Vahe Sasunts, a 23-year-old software developer who was born and brought up in Ireland and is the child of Armenian immigrants, has lost a cousin in the conflict. Sasunts, who recently graduated from Trinity College and started his “dream job” with a large tech company, says watching the violence unfold in the region, where is mother’s family is from, is devastating. He regularly finds his mother reading the news in tears and is struggling to concentrate on his work.
Vahe Sasunts, a 23-year-old software developer from Kildare, whose parents came to Ireland from Armenia
“I thought I was just starting my adult life. I’d finished college, I was gonna save up and buy a house and car, and it just feels like all those things aren’t as important in my life anymore. I feel there’s a part of me that’s always worried now, always anxious, always wondering how my family are back home,” he says.
With communication lines damaged in recent bombings, his family are struggling to stay in touch with loved ones in Nagorno-Karabakh. “We’re trying not to lose hope and faith, we’re just trying to support one another.”
Sasunts is a member of a group of Irish-Armenians who have called on the Government to take a stronger stance on the violence.

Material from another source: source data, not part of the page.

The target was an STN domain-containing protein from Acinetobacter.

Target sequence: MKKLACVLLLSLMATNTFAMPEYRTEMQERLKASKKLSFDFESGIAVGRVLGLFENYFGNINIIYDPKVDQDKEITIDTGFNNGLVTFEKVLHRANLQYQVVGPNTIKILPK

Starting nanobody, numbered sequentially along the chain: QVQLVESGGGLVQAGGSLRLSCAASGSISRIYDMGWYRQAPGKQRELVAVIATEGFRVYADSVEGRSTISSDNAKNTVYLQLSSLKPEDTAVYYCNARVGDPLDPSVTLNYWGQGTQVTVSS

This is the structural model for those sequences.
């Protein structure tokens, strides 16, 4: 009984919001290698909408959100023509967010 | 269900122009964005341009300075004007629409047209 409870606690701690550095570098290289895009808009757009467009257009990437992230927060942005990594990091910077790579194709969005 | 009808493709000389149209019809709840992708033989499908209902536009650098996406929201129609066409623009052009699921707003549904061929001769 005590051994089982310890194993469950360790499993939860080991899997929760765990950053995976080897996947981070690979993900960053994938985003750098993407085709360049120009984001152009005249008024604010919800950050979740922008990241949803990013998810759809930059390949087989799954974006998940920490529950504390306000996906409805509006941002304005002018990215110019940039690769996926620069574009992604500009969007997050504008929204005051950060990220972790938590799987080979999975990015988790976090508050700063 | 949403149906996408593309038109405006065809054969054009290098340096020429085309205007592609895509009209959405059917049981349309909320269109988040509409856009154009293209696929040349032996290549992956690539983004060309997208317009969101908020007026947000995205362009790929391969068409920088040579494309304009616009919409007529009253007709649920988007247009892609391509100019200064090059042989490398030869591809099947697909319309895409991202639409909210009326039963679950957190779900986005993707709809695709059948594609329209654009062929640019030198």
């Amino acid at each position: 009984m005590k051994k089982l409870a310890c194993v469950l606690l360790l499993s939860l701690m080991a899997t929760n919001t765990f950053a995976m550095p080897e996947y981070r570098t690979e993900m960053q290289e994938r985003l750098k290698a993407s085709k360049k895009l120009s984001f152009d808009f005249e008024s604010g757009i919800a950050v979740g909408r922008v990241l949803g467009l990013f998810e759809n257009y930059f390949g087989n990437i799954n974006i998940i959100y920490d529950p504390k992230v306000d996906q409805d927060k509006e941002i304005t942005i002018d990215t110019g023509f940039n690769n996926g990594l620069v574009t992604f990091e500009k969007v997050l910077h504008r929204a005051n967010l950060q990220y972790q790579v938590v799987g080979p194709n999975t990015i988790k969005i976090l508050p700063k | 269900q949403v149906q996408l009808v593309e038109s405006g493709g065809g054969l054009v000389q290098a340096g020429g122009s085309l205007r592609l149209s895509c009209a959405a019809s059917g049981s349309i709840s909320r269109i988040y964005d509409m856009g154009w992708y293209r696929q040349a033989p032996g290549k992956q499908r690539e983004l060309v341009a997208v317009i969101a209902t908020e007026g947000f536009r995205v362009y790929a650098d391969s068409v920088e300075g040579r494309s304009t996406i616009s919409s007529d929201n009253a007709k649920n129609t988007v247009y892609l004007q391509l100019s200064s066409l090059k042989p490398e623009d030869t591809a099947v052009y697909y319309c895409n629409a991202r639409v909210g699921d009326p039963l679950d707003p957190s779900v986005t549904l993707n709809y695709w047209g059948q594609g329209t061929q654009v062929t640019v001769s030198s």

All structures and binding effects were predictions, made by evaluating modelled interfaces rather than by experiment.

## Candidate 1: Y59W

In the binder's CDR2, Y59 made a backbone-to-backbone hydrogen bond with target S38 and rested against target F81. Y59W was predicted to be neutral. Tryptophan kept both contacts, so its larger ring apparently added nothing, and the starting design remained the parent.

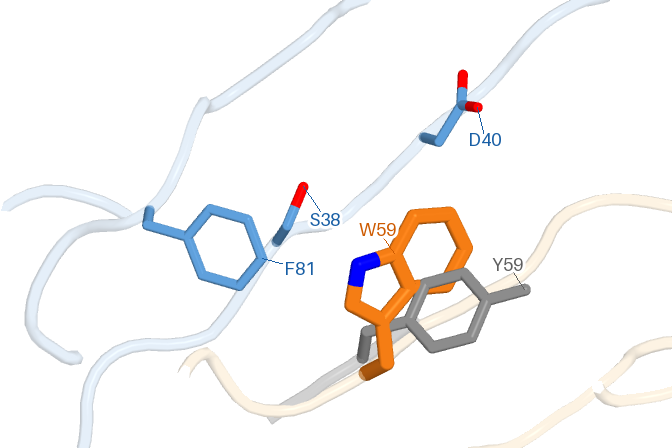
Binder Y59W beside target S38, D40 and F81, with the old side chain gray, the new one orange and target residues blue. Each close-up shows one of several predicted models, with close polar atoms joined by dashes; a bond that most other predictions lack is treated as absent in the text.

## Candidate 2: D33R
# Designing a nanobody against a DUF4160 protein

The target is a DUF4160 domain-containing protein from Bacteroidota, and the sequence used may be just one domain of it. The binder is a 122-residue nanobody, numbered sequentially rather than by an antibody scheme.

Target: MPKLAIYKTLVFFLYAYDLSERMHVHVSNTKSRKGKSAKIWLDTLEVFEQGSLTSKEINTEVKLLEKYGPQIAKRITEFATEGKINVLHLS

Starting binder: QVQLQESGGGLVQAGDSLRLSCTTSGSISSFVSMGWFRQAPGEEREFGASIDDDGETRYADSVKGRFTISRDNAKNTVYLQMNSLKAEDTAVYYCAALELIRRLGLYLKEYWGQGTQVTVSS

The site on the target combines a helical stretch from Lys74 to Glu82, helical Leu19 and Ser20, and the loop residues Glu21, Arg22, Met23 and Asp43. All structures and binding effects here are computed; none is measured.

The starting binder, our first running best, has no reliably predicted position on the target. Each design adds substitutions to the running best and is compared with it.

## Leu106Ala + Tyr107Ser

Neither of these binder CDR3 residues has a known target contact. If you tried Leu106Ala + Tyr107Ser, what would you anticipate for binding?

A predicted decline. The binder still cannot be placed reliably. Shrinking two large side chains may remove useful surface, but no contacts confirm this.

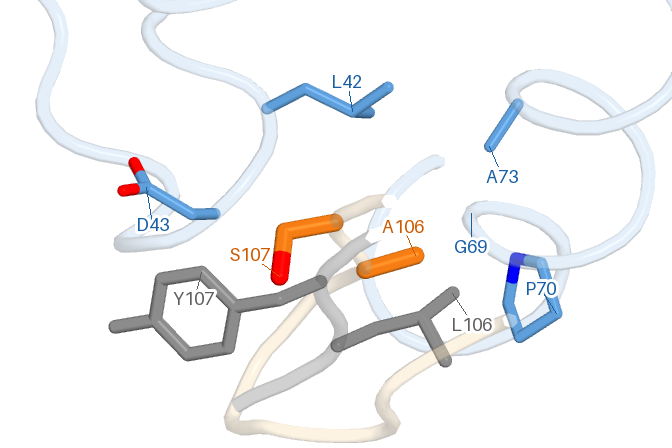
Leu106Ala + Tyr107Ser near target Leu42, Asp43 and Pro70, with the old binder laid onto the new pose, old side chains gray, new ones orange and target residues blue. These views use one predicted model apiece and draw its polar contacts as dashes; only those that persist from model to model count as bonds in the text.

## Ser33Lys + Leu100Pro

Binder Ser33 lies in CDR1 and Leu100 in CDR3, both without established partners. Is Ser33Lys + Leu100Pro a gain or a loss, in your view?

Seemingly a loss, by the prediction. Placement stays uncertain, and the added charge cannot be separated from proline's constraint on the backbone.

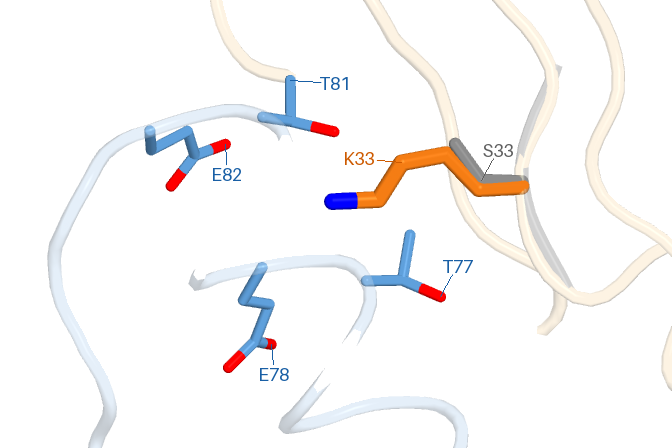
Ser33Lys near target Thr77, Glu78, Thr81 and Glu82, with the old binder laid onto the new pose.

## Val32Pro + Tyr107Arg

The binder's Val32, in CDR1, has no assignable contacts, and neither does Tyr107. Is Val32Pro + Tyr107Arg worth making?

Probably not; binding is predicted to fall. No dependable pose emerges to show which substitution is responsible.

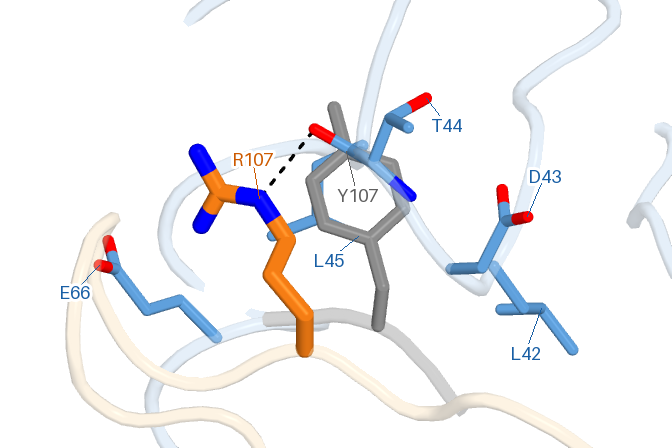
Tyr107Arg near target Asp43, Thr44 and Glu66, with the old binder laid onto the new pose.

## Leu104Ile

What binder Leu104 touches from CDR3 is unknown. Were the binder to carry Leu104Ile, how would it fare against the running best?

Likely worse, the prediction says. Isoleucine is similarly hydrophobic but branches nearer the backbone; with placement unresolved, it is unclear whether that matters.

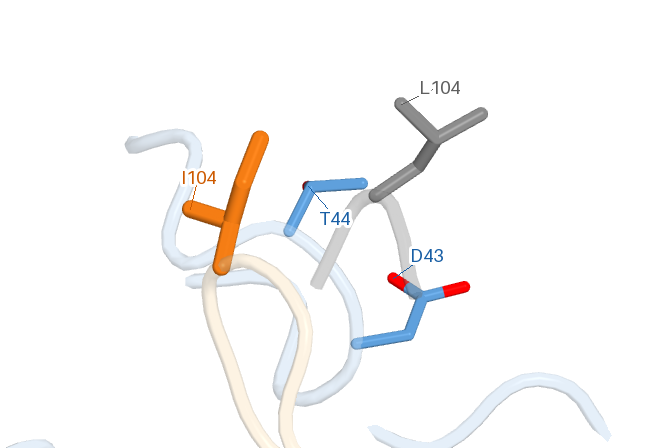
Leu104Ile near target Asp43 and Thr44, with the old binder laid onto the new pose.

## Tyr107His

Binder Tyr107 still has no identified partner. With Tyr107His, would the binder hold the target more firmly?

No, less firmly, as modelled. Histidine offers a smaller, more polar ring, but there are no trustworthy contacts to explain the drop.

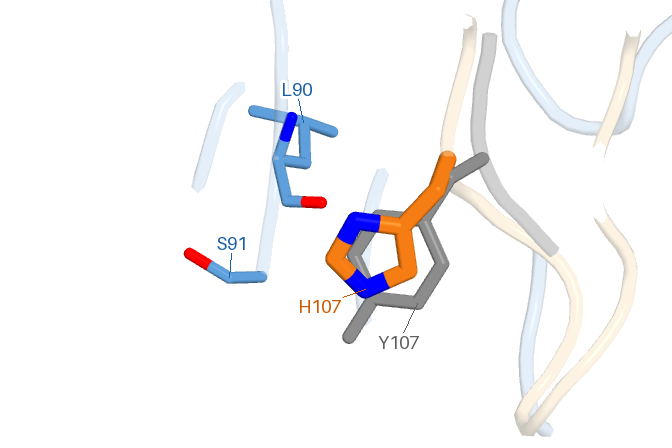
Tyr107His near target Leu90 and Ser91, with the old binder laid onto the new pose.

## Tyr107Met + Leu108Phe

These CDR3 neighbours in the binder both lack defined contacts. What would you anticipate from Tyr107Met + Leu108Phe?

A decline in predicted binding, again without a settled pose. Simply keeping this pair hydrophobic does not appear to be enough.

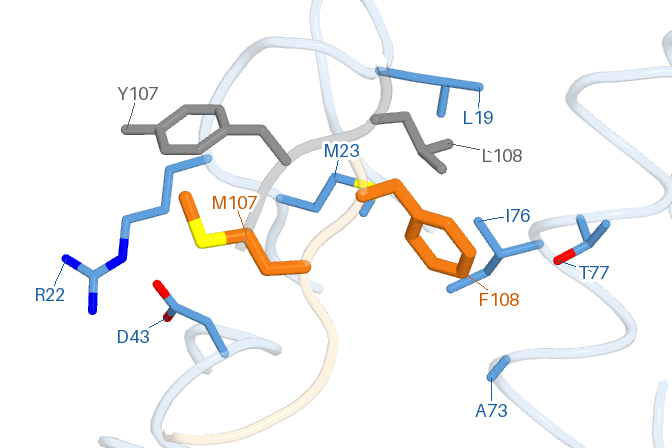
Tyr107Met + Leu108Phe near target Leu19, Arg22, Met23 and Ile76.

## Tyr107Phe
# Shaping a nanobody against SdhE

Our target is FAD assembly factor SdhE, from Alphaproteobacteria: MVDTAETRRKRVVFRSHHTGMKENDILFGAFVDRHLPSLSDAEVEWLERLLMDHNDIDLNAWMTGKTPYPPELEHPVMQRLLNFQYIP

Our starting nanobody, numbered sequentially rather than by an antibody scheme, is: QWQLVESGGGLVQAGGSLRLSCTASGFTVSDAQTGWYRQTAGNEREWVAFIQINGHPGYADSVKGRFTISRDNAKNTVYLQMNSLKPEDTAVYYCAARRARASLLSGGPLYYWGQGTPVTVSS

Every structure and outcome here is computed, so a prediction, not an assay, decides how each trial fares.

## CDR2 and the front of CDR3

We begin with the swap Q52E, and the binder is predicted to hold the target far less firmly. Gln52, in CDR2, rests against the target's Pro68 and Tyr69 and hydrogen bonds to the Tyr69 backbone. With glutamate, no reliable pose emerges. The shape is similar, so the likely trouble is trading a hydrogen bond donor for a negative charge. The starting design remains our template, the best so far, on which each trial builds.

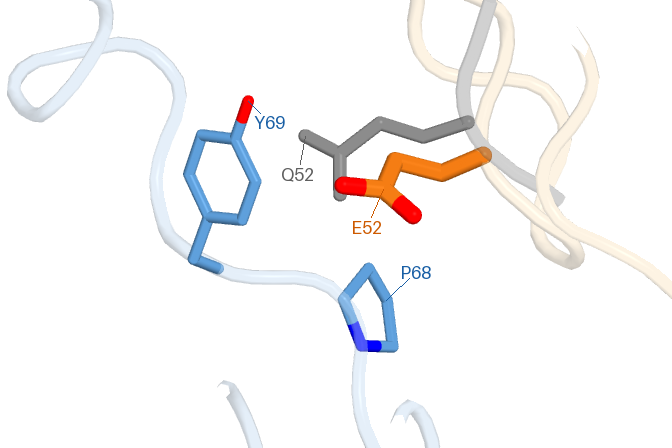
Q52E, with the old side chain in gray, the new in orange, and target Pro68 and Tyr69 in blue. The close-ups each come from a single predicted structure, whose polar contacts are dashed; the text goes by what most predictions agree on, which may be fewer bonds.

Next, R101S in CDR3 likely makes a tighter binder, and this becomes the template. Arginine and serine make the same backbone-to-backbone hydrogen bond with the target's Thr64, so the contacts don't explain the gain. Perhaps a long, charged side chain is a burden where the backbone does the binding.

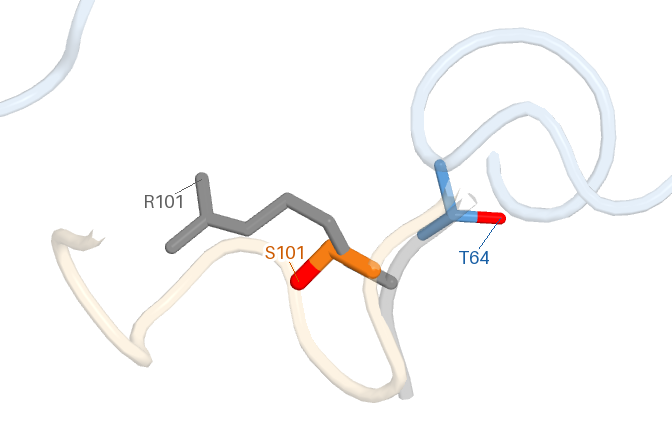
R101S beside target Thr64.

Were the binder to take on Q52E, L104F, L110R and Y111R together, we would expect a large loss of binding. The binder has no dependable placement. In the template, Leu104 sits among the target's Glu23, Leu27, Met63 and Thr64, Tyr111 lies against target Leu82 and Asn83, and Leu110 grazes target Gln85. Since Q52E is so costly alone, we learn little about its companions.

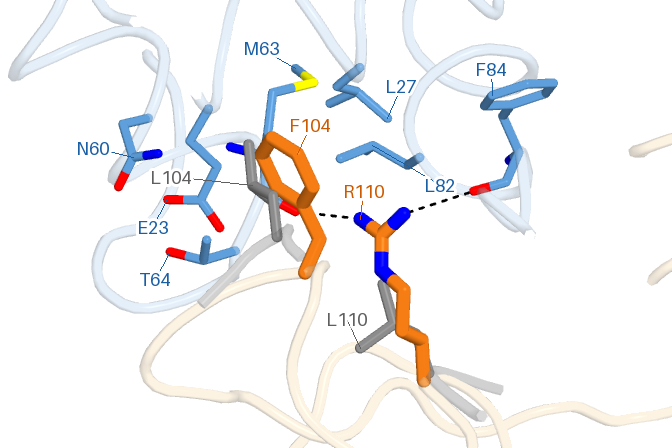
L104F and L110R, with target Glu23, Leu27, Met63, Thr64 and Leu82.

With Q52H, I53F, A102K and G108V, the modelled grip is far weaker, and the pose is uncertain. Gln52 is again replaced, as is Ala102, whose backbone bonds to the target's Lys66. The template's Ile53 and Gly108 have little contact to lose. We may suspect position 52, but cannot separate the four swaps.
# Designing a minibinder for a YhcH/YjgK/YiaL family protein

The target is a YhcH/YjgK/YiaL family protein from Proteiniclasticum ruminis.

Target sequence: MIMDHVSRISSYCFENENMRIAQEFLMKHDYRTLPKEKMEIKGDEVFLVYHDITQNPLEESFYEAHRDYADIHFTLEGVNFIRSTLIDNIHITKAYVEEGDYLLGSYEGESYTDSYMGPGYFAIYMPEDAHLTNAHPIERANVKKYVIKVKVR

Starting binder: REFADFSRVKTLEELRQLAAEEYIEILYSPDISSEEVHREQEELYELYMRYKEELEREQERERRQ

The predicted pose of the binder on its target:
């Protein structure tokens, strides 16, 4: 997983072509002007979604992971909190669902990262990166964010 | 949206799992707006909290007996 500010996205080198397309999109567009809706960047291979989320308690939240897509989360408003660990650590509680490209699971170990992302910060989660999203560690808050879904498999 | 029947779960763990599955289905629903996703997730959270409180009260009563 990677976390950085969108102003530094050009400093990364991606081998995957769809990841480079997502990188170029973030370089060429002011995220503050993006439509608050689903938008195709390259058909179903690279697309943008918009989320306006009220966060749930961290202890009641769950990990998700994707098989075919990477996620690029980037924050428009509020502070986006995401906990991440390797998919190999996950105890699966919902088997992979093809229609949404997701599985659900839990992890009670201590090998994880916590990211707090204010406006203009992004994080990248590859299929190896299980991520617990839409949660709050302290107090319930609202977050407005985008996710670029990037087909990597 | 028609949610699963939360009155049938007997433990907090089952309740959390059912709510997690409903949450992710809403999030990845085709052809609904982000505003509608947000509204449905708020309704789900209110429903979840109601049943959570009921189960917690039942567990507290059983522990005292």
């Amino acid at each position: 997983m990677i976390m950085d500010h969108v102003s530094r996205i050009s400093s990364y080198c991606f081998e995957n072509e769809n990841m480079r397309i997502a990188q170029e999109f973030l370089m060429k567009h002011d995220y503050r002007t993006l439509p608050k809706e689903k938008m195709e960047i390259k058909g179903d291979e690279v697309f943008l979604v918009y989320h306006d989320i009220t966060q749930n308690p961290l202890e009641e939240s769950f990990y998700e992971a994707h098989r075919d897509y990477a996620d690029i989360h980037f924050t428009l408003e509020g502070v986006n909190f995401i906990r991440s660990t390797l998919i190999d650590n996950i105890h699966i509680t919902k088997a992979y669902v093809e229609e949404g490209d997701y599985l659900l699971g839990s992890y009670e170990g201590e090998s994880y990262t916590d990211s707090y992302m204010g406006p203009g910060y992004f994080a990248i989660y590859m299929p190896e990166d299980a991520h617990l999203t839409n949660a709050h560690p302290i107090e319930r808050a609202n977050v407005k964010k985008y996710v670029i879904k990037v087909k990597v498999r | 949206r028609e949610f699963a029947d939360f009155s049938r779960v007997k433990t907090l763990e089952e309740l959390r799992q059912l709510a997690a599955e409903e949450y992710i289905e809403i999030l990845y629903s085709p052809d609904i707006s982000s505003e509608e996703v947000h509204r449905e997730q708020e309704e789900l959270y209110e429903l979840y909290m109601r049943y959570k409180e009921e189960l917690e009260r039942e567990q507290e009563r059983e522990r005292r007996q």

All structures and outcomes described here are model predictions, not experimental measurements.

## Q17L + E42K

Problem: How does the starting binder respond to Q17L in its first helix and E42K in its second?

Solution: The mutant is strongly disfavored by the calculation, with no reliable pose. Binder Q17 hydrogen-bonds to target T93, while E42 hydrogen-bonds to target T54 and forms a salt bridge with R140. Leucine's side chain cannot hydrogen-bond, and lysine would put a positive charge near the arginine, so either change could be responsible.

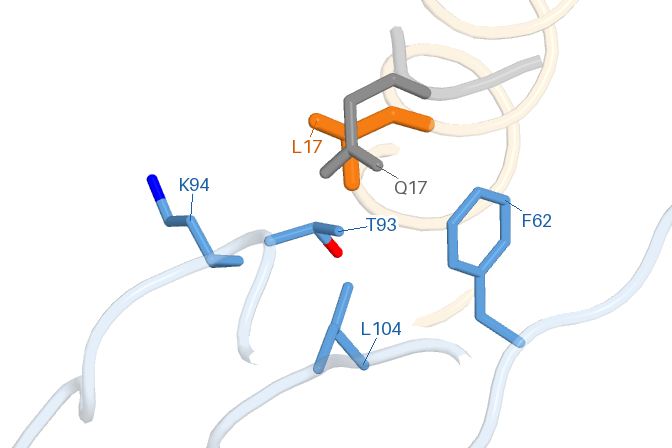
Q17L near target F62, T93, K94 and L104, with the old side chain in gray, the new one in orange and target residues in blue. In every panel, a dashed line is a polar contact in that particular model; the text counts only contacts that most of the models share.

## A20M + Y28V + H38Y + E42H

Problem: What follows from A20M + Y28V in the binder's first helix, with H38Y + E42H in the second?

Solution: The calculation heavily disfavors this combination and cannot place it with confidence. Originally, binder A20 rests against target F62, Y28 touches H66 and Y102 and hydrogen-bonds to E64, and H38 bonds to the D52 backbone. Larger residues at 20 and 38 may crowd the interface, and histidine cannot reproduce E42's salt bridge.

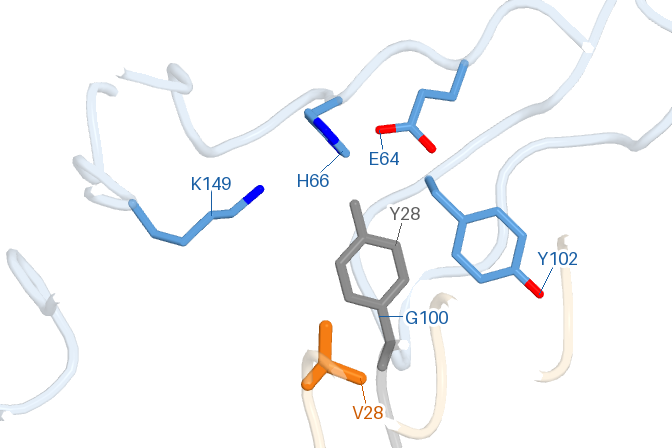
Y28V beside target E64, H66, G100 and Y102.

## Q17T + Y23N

As a member of the UN Security Council, Ireland must stand up for justice in other nations, he says. “I would like to see Ireland prove that it is really believes in freedom of speech and human rights. It’s what Ireland fought for for years, and we achieved it, but we’re not advocating it for other places.”
In a letter sent to the Oireachtas foreign affairs committee accompanying a petition signed by more than 1,100 people, the Irish-Armenian community said the ongoing conflict grossly violated “all the principles of human rights and international humanitarian law”.
The letter, sent in early October, said further violence in the region could “potentially lead to an absolute catastrophe not only in the south Caucasus but also in the world by provoking involvement of other major countries, causing more destruction and taking more human lives”.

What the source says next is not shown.